[Entries taken from a collection]

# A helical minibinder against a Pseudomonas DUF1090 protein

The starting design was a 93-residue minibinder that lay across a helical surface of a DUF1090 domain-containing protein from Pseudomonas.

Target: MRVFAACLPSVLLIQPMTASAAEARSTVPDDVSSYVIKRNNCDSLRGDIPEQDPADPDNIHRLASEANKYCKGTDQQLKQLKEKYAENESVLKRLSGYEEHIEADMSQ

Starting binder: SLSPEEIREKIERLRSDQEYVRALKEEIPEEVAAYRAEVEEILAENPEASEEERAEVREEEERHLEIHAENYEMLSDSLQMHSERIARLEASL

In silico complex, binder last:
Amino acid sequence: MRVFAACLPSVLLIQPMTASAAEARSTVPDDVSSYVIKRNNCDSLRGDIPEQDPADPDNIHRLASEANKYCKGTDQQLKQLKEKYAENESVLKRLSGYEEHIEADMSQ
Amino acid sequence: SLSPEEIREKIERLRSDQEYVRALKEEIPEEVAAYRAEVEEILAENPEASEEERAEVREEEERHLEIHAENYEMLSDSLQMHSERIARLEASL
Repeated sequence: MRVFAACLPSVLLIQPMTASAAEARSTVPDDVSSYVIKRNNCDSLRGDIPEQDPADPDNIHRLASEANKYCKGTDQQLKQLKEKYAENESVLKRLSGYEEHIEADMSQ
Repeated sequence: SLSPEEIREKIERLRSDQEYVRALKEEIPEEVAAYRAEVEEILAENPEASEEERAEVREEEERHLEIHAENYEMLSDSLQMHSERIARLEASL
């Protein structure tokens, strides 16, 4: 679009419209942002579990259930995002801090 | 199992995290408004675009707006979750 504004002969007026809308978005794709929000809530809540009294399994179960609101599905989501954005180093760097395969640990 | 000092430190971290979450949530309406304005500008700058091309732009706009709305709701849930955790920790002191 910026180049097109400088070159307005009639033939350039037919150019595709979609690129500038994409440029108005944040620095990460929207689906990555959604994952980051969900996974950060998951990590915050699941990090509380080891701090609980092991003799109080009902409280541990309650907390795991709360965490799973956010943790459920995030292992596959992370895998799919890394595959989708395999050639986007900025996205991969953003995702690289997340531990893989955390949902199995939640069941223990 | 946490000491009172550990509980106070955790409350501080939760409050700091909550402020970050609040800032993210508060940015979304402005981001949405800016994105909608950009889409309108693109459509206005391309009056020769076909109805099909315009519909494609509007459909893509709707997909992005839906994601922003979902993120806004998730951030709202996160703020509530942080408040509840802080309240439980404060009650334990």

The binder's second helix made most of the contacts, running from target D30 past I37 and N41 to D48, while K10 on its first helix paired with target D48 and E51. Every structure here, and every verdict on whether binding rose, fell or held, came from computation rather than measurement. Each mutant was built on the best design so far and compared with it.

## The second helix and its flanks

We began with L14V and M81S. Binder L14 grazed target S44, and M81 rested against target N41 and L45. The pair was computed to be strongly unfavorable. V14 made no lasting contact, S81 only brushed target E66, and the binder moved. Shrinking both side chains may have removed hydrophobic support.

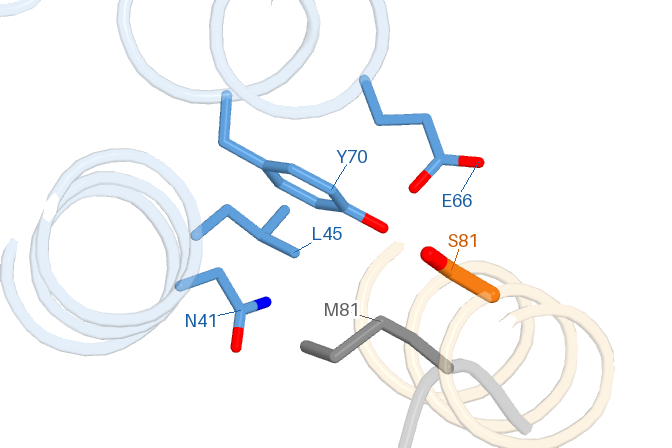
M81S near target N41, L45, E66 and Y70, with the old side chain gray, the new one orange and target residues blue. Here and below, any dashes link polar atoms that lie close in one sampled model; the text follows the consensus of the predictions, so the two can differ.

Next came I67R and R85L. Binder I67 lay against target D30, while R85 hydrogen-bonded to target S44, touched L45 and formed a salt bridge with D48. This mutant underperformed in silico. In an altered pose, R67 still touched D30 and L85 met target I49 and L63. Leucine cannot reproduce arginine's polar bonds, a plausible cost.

• Task to carry out:
Copy each line above where the string "that" occurs.

• Final answer:
The starting design was a 93-residue minibinder that lay across a helical surface of a DUF1090 domain-containing protein from Pseudomonas.
M81S near target N41, L45, E66 and Y70, with the old side chain gray, the new one orange and target residues blue. Here and below, any dashes link polar atoms that lie close in one sampled model; the text follows the consensus of the predictions, so the two can differ.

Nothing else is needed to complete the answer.